*** Data Section Begins ***
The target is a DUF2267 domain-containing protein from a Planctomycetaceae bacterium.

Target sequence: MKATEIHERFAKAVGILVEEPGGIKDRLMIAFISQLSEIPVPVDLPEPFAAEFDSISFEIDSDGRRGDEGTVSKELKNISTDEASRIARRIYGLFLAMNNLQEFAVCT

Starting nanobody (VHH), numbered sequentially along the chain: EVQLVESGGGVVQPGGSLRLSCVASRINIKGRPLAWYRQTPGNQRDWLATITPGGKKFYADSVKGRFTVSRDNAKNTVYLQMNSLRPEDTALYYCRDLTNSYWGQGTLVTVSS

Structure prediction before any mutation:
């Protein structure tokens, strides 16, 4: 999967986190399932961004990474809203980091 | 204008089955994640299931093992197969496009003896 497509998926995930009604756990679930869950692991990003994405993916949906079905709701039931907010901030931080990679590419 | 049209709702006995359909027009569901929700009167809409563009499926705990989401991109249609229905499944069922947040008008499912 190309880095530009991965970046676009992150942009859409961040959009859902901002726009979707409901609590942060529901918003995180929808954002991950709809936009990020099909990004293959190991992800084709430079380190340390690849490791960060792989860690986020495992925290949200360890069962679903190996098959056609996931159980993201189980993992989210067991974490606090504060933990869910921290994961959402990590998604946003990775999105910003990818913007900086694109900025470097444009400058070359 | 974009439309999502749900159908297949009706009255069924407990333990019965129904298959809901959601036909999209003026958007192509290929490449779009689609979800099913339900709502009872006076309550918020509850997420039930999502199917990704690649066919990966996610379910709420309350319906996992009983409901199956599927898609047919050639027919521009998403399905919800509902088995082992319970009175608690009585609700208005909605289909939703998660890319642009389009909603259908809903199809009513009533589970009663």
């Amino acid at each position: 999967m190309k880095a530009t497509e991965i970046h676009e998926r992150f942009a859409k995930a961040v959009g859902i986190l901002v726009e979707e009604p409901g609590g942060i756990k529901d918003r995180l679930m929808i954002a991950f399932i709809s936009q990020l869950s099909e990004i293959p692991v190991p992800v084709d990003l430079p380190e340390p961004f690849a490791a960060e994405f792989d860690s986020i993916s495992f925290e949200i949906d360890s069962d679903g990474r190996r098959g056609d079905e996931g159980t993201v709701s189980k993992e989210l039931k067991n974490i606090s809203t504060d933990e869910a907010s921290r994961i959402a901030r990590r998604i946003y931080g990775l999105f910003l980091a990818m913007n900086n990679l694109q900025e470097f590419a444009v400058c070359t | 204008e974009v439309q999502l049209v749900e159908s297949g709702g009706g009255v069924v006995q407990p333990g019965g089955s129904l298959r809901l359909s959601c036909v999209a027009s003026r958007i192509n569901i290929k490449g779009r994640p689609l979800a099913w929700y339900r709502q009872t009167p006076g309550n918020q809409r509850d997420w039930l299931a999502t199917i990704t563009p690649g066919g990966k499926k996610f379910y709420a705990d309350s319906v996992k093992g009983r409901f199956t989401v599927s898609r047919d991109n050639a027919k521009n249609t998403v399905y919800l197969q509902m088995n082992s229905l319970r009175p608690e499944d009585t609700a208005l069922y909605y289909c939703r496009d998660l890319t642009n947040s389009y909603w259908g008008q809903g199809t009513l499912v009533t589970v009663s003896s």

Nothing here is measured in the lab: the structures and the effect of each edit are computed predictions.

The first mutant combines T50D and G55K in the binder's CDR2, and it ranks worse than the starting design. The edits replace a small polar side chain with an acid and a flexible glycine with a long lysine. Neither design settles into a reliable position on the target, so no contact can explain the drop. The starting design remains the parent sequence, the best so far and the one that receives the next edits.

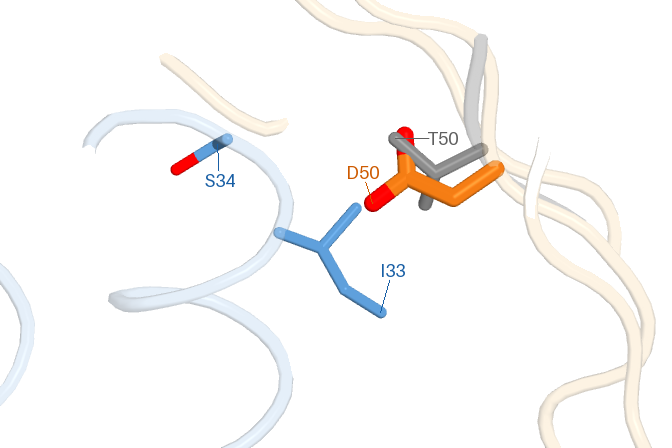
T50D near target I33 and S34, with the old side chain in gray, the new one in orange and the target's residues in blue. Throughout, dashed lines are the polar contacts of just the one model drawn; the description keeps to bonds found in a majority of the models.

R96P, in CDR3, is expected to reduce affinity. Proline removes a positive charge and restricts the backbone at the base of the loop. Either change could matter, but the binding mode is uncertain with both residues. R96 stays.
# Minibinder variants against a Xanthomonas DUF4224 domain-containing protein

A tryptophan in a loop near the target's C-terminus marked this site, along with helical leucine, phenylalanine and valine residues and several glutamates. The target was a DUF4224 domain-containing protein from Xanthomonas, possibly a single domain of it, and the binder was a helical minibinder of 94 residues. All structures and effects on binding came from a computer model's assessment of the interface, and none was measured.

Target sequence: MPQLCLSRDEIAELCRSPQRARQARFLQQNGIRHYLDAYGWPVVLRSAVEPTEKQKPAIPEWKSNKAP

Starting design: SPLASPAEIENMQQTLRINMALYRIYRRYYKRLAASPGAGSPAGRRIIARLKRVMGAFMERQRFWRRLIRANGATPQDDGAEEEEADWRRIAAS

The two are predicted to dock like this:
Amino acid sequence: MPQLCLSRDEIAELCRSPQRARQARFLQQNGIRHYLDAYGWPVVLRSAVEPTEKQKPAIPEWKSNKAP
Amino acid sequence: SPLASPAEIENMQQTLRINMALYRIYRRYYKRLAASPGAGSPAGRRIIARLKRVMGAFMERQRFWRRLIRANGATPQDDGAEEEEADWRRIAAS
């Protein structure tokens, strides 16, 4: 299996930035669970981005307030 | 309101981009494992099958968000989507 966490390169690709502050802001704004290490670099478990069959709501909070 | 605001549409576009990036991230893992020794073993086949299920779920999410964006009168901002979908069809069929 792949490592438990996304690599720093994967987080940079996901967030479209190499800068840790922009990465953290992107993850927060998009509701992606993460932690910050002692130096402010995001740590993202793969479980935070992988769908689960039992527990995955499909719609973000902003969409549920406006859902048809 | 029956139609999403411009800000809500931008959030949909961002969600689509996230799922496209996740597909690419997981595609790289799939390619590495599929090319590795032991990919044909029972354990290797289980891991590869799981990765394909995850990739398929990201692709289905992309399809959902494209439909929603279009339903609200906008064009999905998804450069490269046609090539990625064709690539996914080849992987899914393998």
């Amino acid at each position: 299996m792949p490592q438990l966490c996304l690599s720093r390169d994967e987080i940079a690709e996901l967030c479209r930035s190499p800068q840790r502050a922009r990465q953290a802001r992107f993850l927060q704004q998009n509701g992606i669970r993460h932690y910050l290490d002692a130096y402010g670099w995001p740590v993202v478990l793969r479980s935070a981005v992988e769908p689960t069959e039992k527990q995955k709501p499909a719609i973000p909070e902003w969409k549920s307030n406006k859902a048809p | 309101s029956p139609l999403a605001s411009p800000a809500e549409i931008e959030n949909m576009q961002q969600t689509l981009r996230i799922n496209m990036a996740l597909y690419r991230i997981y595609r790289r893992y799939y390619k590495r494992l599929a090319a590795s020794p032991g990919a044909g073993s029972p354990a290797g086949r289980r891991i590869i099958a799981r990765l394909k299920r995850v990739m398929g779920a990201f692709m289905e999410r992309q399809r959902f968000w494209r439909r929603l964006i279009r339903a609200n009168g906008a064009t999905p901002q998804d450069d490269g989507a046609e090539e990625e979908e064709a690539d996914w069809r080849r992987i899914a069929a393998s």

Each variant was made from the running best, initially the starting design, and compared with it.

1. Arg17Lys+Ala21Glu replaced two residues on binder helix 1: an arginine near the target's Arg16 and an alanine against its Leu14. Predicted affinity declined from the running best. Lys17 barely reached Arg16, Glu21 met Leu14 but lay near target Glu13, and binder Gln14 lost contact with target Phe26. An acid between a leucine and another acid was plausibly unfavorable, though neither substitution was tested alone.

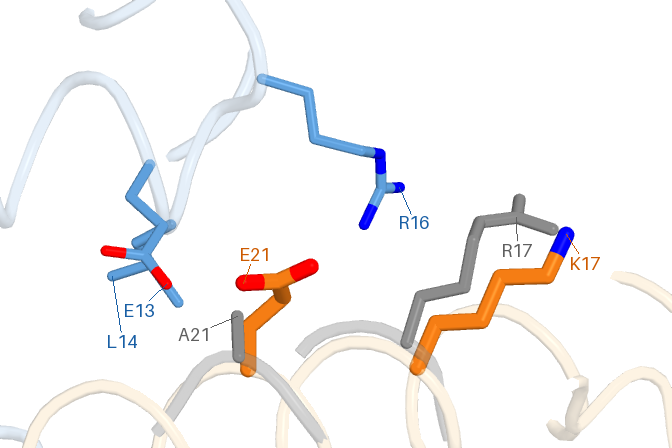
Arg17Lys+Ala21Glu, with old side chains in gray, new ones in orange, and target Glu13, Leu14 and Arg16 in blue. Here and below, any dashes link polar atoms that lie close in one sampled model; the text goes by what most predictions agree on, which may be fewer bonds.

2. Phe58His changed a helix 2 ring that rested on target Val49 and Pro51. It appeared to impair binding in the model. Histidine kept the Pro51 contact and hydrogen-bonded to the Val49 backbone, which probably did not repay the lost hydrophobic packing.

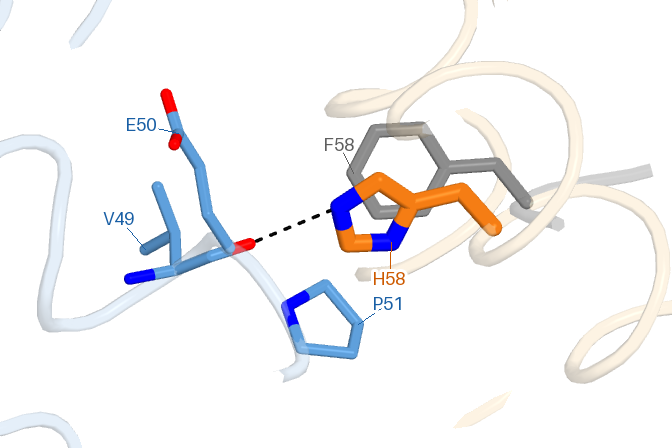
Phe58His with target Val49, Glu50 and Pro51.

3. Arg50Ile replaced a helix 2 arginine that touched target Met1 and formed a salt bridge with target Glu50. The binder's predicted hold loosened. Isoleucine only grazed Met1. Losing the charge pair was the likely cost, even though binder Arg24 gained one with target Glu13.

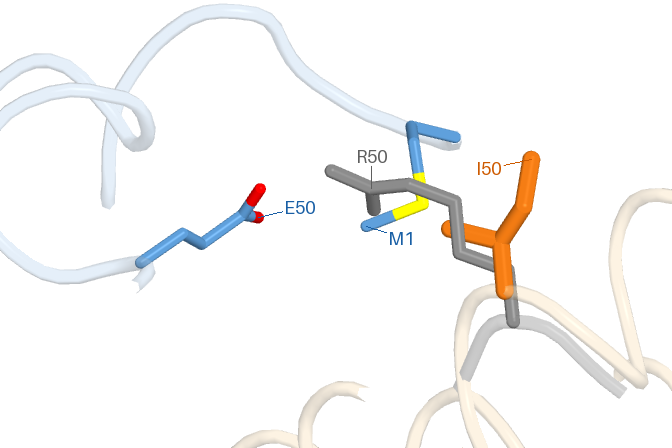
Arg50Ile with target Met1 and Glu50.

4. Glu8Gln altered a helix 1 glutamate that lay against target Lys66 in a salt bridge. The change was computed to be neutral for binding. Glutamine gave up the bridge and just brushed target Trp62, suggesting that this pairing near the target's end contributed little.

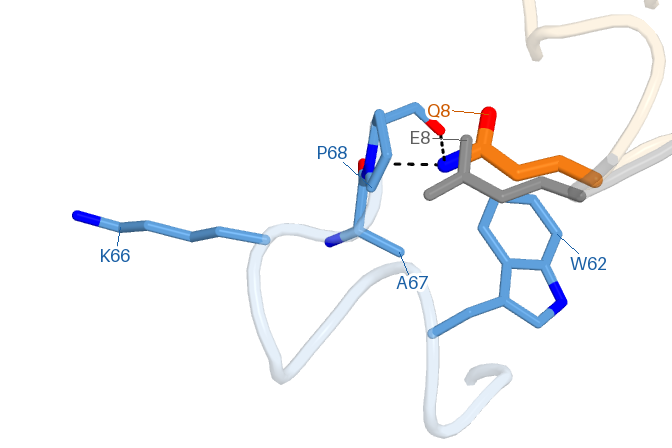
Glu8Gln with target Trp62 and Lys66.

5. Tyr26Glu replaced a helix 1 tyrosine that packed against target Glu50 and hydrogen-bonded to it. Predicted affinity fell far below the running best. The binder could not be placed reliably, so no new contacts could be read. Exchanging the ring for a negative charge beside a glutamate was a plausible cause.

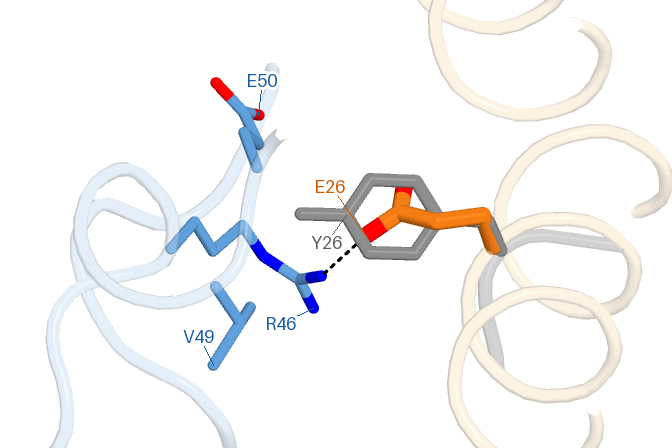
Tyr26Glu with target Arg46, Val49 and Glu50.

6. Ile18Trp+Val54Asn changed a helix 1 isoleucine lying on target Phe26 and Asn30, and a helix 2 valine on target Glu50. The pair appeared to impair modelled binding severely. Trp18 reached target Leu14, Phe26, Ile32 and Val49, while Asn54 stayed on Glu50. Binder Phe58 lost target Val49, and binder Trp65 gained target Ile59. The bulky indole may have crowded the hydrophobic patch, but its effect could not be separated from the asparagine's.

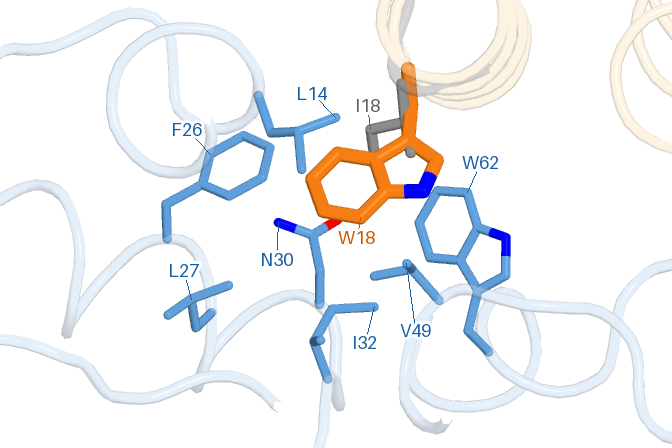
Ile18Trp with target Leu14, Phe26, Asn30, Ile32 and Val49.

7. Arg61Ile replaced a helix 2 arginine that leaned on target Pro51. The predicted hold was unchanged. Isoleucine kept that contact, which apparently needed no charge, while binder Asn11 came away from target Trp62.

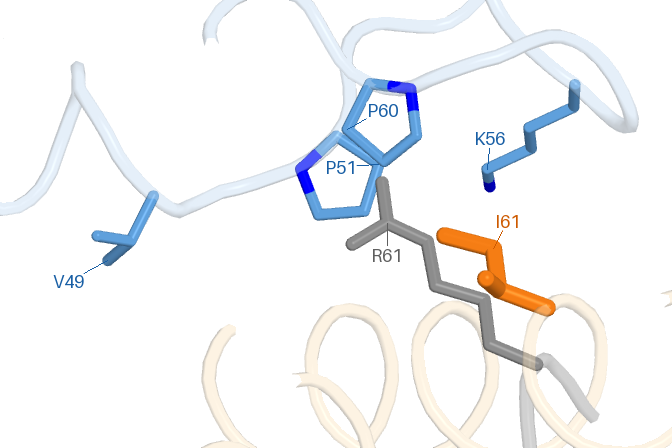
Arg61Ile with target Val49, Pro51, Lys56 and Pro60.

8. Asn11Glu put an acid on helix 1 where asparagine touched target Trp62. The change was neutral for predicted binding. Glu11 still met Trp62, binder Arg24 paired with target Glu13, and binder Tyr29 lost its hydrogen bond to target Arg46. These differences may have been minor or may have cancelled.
*** Data Section Ends ***
> Requirement
Look above for the line with "Each variant was", then print it and each line after it down to and including the line with "Arg50Ile with target Met1 and Glu50.". Leave out the pictures and keep the wording exact.

> Finished exercise
Each variant was made from the running best, initially the starting design, and compared with it.

1. Arg17Lys+Ala21Glu replaced two residues on binder helix 1: an arginine near the target's Arg16 and an alanine against its Leu14. Predicted affinity declined from the running best. Lys17 barely reached Arg16, Glu21 met Leu14 but lay near target Glu13, and binder Gln14 lost contact with target Phe26. An acid between a leucine and another acid was plausibly unfavorable, though neither substitution was tested alone.

Arg17Lys+Ala21Glu, with old side chains in gray, new ones in orange, and target Glu13, Leu14 and Arg16 in blue. Here and below, any dashes link polar atoms that lie close in one sampled model; the text goes by what most predictions agree on, which may be fewer bonds.

2. Phe58His changed a helix 2 ring that rested on target Val49 and Pro51. It appeared to impair binding in the model. Histidine kept the Pro51 contact and hydrogen-bonded to the Val49 backbone, which probably did not repay the lost hydrophobic packing.

Phe58His with target Val49, Glu50 and Pro51.

3. Arg50Ile replaced a helix 2 arginine that touched target Met1 and formed a salt bridge with target Glu50. The binder's predicted hold loosened. Isoleucine only grazed Met1. Losing the charge pair was the likely cost, even though binder Arg24 gained one with target Glu13.

Arg50Ile with target Met1 and Glu50.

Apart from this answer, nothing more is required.